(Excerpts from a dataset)
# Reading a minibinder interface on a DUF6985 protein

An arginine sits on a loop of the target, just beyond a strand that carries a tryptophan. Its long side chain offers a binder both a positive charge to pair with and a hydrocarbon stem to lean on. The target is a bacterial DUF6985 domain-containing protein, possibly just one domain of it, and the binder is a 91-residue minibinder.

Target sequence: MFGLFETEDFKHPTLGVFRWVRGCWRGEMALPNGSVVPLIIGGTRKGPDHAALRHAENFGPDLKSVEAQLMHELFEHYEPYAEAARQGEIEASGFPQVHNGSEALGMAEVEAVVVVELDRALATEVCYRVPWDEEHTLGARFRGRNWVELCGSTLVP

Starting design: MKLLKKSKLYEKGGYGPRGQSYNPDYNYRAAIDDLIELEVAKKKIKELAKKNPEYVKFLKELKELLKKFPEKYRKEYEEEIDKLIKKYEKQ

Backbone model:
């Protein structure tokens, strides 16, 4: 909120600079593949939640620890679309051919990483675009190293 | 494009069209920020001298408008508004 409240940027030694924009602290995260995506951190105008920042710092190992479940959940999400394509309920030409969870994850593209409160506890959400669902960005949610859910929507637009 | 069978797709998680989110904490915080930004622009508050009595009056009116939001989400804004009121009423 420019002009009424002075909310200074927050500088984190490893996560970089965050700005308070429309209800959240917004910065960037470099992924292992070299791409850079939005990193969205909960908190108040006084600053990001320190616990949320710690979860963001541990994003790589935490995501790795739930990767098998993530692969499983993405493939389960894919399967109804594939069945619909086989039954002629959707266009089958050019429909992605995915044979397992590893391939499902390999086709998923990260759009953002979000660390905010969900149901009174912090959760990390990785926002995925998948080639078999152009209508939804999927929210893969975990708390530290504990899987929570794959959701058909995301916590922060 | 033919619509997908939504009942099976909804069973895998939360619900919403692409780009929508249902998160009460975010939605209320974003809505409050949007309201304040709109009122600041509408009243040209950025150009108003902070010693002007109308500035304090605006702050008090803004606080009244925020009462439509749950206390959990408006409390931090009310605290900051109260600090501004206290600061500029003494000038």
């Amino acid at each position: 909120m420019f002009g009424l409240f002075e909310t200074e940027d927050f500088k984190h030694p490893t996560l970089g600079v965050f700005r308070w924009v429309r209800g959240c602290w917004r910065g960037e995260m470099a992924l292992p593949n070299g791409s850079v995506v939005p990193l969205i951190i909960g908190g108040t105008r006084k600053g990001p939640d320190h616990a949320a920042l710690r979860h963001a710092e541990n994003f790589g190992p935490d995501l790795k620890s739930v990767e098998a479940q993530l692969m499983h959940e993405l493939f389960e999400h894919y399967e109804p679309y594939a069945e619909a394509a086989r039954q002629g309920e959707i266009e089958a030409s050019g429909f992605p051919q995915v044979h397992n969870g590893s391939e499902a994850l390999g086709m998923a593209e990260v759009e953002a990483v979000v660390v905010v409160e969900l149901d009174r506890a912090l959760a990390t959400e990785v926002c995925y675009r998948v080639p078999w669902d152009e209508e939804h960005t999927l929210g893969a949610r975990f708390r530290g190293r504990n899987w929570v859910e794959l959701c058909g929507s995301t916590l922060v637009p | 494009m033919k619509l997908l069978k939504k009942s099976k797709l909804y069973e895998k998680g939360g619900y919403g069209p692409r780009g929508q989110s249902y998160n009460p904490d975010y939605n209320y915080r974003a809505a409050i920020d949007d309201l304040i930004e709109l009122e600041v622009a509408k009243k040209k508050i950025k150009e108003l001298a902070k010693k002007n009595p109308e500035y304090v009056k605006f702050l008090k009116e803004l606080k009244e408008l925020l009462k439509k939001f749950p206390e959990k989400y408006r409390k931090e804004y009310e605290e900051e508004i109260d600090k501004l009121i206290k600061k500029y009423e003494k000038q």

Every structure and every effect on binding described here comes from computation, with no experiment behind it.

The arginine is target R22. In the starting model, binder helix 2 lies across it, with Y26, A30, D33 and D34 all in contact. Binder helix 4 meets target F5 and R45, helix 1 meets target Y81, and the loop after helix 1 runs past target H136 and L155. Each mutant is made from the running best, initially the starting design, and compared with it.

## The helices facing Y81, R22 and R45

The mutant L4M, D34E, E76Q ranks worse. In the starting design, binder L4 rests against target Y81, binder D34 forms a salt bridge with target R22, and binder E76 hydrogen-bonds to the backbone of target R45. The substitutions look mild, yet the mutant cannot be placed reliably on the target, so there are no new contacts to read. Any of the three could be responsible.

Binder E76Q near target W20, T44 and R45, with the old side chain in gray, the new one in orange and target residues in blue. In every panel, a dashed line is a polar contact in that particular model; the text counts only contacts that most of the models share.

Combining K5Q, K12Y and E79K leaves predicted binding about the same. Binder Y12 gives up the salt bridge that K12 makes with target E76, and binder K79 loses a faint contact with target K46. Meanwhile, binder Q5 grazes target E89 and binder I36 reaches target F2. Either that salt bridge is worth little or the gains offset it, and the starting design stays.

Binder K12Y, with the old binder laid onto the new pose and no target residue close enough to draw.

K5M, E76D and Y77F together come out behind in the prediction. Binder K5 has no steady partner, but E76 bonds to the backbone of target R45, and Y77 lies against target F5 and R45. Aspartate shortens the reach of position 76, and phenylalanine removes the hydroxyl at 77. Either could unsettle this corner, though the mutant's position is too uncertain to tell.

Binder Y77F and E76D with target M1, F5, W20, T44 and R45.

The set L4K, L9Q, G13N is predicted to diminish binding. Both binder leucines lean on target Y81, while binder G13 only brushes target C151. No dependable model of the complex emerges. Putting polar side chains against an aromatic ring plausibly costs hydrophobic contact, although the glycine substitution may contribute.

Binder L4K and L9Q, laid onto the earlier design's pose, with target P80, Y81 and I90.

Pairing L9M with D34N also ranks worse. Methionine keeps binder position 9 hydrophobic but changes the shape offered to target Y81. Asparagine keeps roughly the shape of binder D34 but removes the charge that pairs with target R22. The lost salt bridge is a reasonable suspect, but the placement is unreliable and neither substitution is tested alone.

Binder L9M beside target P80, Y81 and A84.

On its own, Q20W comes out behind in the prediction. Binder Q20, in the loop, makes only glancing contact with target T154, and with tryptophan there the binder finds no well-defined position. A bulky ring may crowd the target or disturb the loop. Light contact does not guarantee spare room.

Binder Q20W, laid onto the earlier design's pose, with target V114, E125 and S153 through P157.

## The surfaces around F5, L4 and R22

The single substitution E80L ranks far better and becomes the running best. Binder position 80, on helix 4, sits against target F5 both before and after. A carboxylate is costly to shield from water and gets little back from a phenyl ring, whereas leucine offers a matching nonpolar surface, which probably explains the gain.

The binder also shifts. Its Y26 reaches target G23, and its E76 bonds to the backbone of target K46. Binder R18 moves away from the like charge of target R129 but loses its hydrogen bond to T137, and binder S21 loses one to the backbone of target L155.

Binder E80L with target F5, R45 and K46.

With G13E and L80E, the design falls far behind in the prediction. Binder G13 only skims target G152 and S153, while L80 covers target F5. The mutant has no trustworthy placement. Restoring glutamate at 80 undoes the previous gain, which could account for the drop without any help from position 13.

### Work instructions
Work out how many lines above have the string "every" in them, and give only the number.

### Response
2